4. A method according to claim 3, wherein said step of correcting the predicted value comprises the steps of increasing the predicted value of the throttle valve opening if said present value and said rate of change thereof supplied to the neural network are in a first half period of the stroke of the throttle valve opening, and reducing the predicted value of the throttle valve opening if said present value and said rate of change supplied to the neural network are in a latter half period of the stroke of the throttle valve opening.

5. A method according to claim 4, further including the steps of determining said present value and said rate of change thereof to be in the first half period of the stroke of the throttle valve opening if the period of time from the starting time when the throttle valve opening starts to vary to the completion time when the present value of the throttle valve opening is reached is shorter than the past average period of time from the starting time to the completion time, and determining said present value and said rate of change thereof to be in the latter half period of the stroke of the throttle valve opening if the period of time from the starting time when the throttle valve opening starts to vary to the completion time when the present value of the throttle valve opening is reached is longer than the past average period of time from the starting time to the completion time.

6. A method according to claim 3, wherein said step of correcting the predicted value comprises the step of canceling updating the periodically produced output signal from said neural network if said present value and said rate of change supplied to the neural network are in a latter half period of the stroke of the throttle valve opening.

7. A method according to claim 6, further including the steps of determining said present value and said rate of change thereof to be in the first half period of the stroke of the throttle valve opening if the period of time from the starting time when the throttle valve opening starts to vary to the completion time when the present value of the throttle valve opening is reached is shorter than the past average period of time from the starting time to the completion time, and determining said present value and said rate of change thereof to be in the latter half period of the stroke of the throttle valve opening if the period of time from the starting time when the throttle valve opening starts to vary to the completion time when the present value of the throttle valve opening is reached is longer than the past average period of time from the starting time to the completion time.

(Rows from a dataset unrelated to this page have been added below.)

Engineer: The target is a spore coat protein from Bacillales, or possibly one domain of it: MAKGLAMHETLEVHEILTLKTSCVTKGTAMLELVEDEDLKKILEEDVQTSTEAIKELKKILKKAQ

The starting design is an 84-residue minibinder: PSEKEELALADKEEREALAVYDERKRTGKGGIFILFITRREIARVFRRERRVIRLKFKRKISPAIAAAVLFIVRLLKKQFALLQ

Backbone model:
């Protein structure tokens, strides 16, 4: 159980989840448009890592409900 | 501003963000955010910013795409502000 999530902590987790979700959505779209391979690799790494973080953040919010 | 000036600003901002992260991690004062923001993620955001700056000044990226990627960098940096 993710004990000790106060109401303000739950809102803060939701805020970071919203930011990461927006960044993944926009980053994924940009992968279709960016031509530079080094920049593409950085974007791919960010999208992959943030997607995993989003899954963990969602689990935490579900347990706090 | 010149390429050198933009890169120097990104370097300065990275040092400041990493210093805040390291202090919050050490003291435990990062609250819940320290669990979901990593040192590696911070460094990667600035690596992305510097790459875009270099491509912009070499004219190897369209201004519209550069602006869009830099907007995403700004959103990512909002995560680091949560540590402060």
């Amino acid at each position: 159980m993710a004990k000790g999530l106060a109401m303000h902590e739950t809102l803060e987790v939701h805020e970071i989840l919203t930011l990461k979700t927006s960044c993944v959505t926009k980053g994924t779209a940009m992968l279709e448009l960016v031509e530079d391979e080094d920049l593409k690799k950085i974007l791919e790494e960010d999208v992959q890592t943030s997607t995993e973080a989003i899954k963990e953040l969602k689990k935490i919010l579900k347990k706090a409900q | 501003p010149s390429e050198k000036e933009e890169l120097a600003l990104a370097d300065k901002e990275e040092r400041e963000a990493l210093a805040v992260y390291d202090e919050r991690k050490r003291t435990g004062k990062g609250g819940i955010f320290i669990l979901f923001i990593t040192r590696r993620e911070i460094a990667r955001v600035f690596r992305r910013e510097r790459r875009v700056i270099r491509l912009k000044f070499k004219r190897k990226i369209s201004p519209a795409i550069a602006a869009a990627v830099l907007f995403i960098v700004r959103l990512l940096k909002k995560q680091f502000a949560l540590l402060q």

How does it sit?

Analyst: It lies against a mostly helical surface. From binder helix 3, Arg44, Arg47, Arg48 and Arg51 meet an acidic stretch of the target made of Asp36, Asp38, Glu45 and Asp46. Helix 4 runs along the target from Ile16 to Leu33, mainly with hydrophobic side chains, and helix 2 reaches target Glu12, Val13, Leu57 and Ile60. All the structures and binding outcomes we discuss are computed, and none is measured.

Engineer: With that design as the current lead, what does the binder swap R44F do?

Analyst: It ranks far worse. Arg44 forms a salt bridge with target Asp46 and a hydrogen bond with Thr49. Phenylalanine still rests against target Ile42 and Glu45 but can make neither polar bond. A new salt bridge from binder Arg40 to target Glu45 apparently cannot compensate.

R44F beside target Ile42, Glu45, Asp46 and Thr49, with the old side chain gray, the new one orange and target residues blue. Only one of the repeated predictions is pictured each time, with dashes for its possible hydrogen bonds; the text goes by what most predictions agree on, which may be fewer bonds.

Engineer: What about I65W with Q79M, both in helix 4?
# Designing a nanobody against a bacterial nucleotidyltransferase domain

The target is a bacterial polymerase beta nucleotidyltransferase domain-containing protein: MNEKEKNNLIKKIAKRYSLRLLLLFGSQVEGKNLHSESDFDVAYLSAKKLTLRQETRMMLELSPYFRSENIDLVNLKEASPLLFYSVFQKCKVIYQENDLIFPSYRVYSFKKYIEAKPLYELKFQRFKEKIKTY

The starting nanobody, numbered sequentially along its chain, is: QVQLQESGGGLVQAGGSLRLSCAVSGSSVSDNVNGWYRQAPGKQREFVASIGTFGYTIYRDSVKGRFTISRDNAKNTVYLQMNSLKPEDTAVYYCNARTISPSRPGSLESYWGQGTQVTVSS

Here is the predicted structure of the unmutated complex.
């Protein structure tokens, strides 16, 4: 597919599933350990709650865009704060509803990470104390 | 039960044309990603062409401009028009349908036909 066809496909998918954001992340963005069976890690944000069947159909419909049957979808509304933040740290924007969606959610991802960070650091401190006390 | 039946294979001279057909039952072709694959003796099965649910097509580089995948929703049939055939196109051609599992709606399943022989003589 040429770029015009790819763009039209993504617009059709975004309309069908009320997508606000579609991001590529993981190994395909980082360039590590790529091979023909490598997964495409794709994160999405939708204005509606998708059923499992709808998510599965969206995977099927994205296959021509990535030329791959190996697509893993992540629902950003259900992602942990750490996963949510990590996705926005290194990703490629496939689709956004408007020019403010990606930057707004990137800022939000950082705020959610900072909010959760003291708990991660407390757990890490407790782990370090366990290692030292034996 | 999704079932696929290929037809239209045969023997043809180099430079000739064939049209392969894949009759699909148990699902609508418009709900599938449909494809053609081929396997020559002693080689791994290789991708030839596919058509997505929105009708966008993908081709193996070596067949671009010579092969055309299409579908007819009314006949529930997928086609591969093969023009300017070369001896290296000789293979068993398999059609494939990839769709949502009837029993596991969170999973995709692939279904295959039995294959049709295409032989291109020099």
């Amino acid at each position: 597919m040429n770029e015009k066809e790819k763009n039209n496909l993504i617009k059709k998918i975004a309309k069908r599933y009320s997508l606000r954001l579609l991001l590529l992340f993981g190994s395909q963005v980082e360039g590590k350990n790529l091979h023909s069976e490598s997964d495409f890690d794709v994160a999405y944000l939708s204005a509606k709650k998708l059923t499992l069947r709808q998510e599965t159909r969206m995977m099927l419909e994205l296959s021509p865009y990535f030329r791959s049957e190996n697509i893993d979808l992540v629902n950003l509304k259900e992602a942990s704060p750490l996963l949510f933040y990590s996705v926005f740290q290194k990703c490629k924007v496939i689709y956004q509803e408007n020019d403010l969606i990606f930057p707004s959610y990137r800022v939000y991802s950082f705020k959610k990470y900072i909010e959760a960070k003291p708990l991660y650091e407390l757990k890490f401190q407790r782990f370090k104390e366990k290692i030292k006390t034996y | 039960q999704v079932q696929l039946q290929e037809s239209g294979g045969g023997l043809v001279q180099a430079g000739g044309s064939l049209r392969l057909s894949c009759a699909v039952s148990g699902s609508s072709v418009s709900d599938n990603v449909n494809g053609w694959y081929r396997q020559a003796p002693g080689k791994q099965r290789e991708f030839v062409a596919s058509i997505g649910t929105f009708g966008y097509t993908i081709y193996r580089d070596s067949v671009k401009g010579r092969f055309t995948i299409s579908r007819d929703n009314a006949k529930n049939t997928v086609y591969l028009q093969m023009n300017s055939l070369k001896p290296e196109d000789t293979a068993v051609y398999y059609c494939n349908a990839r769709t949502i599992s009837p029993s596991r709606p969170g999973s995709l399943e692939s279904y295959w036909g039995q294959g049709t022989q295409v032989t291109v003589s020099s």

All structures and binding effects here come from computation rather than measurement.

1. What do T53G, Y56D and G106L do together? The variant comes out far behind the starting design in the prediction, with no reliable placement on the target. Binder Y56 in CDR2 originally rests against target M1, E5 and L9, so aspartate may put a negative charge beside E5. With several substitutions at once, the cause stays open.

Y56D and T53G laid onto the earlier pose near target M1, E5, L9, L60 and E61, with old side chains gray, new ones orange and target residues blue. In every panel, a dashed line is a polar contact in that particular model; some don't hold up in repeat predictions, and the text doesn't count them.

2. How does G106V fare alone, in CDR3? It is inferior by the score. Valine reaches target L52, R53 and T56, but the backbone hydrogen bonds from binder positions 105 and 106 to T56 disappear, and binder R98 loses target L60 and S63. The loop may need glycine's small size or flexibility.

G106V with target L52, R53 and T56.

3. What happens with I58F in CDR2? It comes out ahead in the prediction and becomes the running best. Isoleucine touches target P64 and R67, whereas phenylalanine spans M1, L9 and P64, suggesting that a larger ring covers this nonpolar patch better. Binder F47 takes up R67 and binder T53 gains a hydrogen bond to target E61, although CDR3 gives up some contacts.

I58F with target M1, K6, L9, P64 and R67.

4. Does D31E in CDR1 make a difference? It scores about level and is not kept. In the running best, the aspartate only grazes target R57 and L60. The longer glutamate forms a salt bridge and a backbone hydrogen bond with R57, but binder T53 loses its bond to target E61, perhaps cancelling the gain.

8. A method according to claim 3, wherein said step of correcting the predicted value comprises the step of adding a value proportional to said rate of change to the predicted value of the throttle valve opening if the output signal from said neural network is smaller than a predetermined value.

9. A method according to claim 3, wherein said step of correcting the predicted value comprises the step of equalizing said predicted value to a fully opened value of the throttle valve opening if said rate of change of the present value of the throttle valve opening is greater than a predetermined value.

10. A method according to claim 3, wherein said step of correcting the predicted value comprises the step of reducing an abrupt change in the periodically produced output signal from said neural network.